As folhas de outono… Me lembro bem.
Ao lado da minha cama, um balde de gelo.
TV ligada, estava assistindo aos Jetsons.
Lá fora, pássaros cantando. Devo estar enganado…
Primavera. Sim, crianças brincando.
Do outro lado da rua, três bulicas para bolinha de gude.
Dever de casa pronto, observava o belo Del Rey do vizinho.
Deitei e fechei meus olhos.
Acordei.
Um, dois.. no total, seis meses olhando os detalhes do teto.
Mais uma vez, fechei meus olhos.
Acordei.
Calor insuportável. 40 graus, um ventilador de teto horrível que girava a uma rotação muito baixa. Mesas rabiscadas e paredes sujas com marcas de tênis.
A calça jeans e a blusa não eram adequadas. Ouvia a propaganda de uma autoescola lá fora.
Dentro, um professor de história entediante que lia um livro de capa verde.
Puro tédio, uma notícia devastadora e o fim da vida anunciado.
E, mais uma vez, fechei os olhos.
Acordei.
Mais três meses observando a estrutura de metal que me cercava pelos lados
Mais uma vez, fechei meus olhos.
Acordei.
Peças de computador, uma estante de livros e um objetivo. Todos os dias, naquela kombi. Caminho perigoso e uma agulhada ao chegar em casa.
De madrugada, pela janela, eu olhava pro futuro, com ódio do passado e determinado a mudar o presente.
Cansado, fechei meus olhos.
Acordei.
Mais seis meses tentando achar padrões de fissura que percebia pelos acabamentos do quarto.
Impossibilitado, fechei meus olhos.
Acordei.
O despertador toca. No meu celular, todos os compromissos que terei naquele dia. Observo o bater das águas próximo.
O destino não está distante e vai ser ali que cumprirei mais um dia. Verde em abundância e uma pseudo sensação de segurança.

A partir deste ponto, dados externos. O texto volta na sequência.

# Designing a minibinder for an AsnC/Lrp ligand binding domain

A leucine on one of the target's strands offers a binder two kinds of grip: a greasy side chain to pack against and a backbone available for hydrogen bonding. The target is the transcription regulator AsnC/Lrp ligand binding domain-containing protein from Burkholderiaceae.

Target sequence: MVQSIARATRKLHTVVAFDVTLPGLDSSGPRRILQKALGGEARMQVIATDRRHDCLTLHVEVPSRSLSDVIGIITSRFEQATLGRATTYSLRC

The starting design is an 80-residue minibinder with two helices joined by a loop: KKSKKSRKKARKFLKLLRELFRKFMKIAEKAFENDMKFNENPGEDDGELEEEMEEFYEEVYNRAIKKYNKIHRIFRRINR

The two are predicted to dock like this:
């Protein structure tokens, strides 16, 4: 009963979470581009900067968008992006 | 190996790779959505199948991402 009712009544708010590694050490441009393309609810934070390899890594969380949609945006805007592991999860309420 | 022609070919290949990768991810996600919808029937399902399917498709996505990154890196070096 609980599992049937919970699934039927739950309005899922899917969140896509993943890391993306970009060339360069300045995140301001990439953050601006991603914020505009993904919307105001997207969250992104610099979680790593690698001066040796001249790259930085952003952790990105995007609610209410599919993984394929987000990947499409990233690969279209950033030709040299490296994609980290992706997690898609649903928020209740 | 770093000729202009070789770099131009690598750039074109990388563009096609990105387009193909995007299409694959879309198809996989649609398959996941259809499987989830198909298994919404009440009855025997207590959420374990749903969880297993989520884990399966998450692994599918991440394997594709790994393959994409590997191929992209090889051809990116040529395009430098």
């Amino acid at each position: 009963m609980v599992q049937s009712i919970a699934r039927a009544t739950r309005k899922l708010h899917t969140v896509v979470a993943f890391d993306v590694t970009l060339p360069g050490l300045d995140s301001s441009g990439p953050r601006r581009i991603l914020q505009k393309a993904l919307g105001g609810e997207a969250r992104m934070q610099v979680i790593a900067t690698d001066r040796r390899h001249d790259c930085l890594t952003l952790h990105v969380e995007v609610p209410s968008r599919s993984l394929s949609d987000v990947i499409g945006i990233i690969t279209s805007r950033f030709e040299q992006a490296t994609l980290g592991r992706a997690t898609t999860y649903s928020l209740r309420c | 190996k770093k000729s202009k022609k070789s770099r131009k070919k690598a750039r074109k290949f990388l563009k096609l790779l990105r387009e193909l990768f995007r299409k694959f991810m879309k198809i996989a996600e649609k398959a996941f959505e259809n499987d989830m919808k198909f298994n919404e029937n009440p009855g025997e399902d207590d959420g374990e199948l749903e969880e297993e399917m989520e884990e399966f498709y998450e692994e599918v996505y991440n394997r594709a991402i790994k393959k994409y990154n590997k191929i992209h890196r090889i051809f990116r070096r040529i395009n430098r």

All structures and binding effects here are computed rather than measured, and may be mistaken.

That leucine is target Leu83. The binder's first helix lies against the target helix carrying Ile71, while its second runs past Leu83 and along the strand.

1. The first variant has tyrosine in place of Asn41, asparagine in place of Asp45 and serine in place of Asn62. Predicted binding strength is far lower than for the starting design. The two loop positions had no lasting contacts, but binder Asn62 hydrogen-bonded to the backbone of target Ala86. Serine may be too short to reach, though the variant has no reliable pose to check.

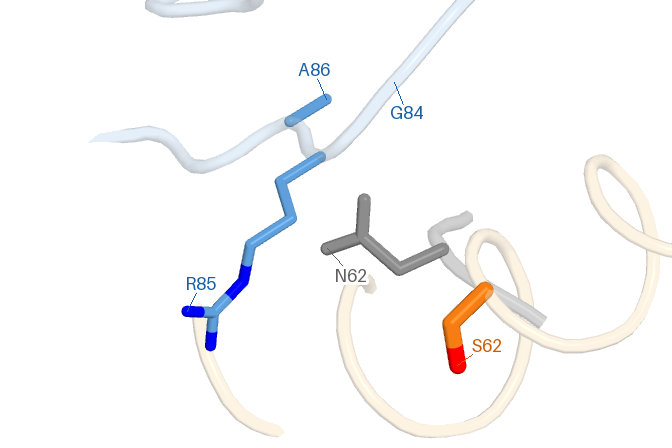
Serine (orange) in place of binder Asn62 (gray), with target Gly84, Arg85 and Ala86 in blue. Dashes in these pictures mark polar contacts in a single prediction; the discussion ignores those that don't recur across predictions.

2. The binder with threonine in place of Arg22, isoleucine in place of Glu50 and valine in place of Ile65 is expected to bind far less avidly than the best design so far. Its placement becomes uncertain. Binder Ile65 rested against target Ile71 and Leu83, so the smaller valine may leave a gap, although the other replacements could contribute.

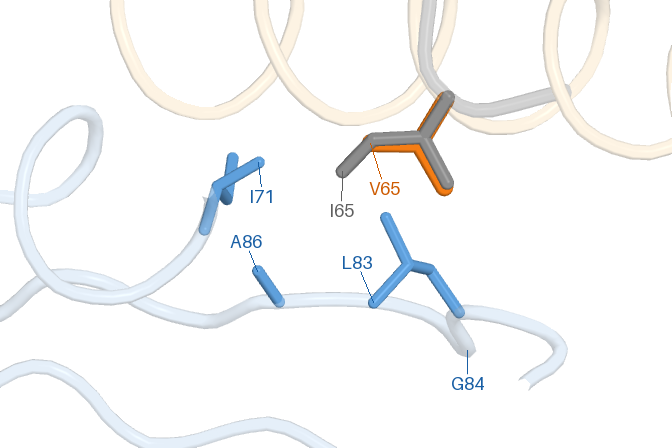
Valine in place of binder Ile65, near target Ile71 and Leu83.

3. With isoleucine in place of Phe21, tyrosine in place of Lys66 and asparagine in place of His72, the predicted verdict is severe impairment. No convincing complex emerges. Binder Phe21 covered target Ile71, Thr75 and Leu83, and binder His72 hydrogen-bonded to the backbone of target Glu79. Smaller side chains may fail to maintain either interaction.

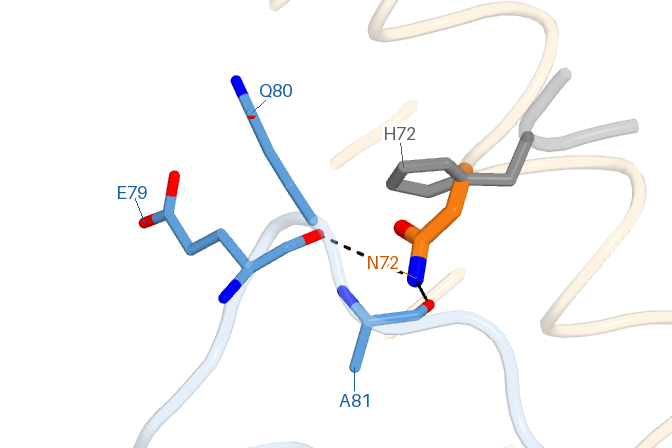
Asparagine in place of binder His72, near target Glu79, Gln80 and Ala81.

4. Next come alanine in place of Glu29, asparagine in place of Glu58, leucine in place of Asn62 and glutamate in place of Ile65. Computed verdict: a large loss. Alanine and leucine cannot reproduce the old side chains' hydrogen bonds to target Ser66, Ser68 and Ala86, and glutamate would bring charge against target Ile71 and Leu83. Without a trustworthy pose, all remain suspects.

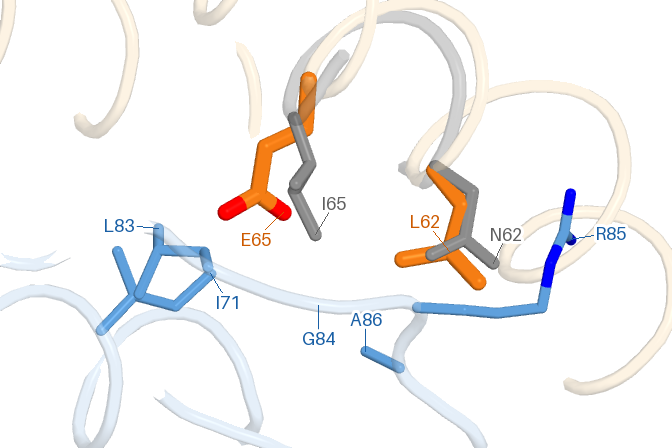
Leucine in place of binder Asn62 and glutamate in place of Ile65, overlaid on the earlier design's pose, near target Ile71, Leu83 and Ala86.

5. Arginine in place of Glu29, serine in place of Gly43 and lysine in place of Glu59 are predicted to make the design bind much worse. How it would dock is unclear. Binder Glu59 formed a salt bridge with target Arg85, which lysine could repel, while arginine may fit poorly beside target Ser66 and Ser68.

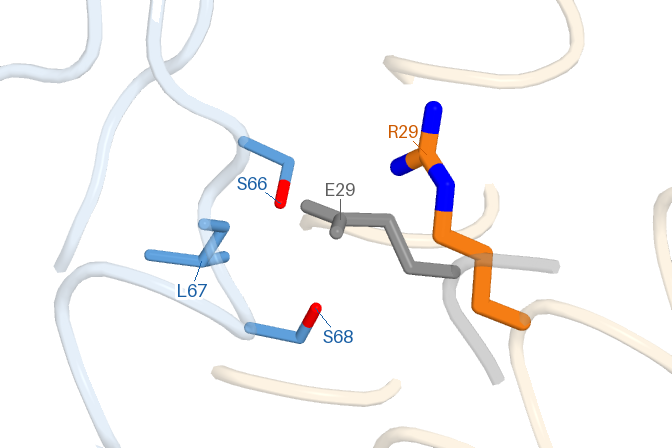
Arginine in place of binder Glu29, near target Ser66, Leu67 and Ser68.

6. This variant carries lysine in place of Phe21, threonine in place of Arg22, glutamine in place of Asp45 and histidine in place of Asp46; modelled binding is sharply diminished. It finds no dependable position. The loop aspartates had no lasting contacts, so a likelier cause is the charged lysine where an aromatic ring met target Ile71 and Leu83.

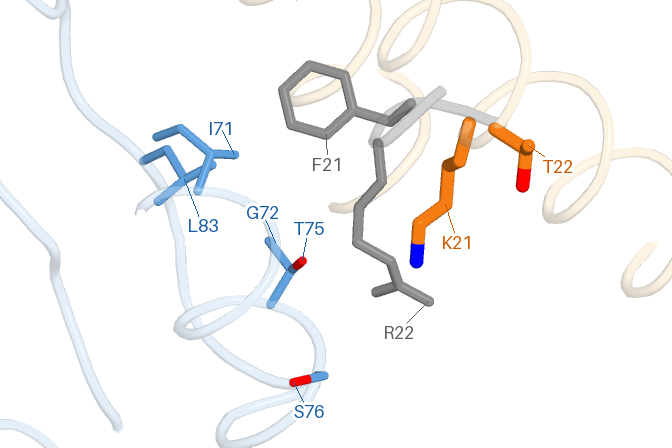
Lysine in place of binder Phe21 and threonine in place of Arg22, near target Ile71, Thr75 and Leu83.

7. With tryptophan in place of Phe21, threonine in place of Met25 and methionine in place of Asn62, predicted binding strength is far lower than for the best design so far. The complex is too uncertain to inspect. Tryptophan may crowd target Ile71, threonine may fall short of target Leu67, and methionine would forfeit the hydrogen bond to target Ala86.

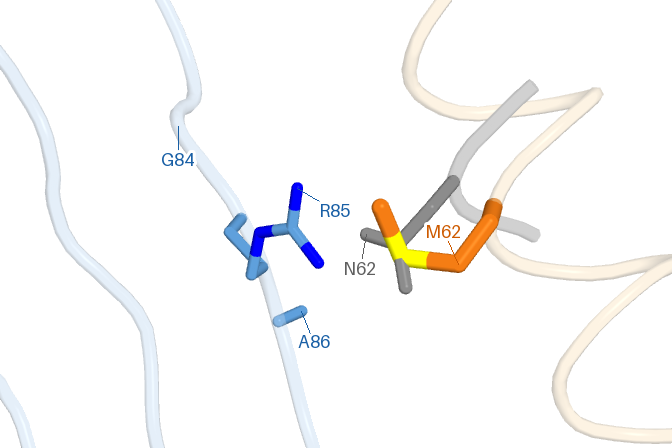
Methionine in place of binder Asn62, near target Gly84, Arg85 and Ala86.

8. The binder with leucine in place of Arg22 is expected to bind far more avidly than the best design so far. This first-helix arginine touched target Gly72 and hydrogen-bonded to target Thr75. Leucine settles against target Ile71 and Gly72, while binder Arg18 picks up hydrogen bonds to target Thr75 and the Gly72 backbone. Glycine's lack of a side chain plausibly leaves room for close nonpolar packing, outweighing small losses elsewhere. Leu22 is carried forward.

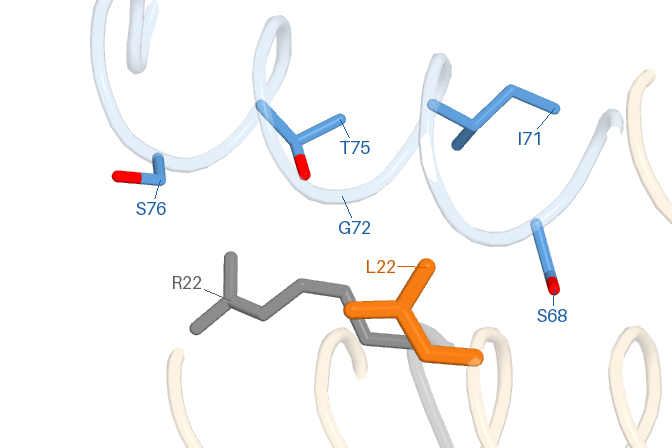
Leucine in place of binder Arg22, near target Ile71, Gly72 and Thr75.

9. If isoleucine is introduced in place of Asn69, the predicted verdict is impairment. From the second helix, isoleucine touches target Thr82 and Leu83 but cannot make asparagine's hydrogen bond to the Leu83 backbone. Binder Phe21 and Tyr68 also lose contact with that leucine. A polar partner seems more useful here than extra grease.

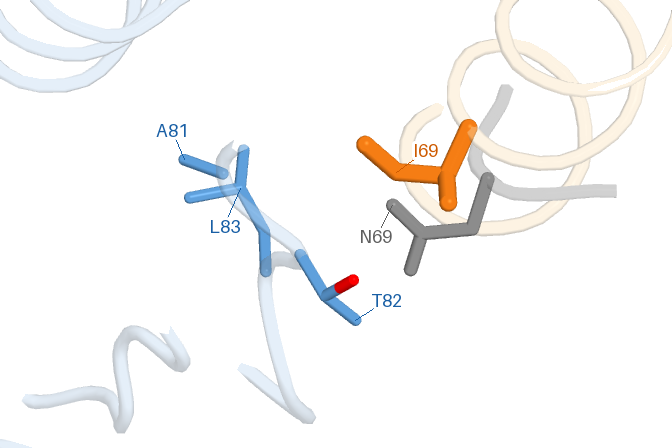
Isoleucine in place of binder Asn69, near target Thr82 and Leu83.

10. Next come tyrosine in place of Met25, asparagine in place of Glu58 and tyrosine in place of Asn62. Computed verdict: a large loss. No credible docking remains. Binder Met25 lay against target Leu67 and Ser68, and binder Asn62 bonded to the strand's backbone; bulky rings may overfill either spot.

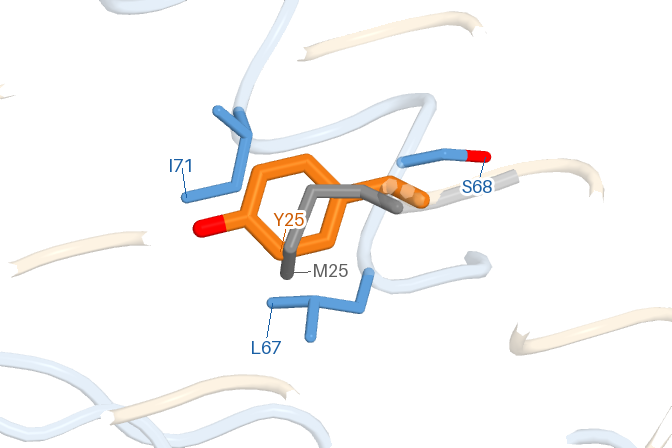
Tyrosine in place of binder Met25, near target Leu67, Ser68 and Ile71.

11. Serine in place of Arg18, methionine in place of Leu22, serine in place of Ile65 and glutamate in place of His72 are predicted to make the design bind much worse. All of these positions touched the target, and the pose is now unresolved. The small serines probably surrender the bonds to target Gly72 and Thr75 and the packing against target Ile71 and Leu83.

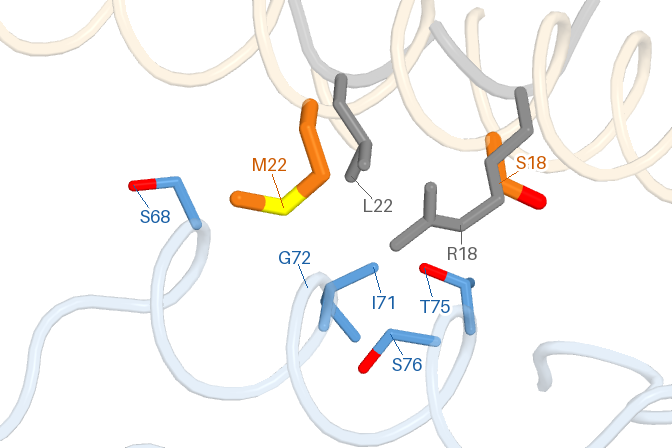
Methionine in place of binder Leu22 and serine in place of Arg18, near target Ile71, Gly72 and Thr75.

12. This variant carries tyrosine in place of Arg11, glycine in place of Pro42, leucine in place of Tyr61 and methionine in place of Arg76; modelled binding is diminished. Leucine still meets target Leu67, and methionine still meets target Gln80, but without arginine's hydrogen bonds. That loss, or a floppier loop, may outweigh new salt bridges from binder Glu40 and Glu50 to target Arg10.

Os objetivos foram traçados e cumpridos…
E, esgotado, fechei meus olhos.
É assim que me sinto todos os dias, porém com uma dose a mais de acentuada. Isso tudo me faz lembrar o livro ‘O feijão e o sonho’ de Orígenes Lessa onde o personagem Jucá tem o sonho de ser poeta, pois ele tem suas responsabilidades. Precisa sustentar a casa, a mulher dele só reclama e o mesmo vive todos os dias com um peso enorme nas costas, ou joga tudo para o alto e realiza seus sonhos ou desiste dos seus sonhos para cumprir com as obrigações do dia a dia e sustentar sua família e filhos.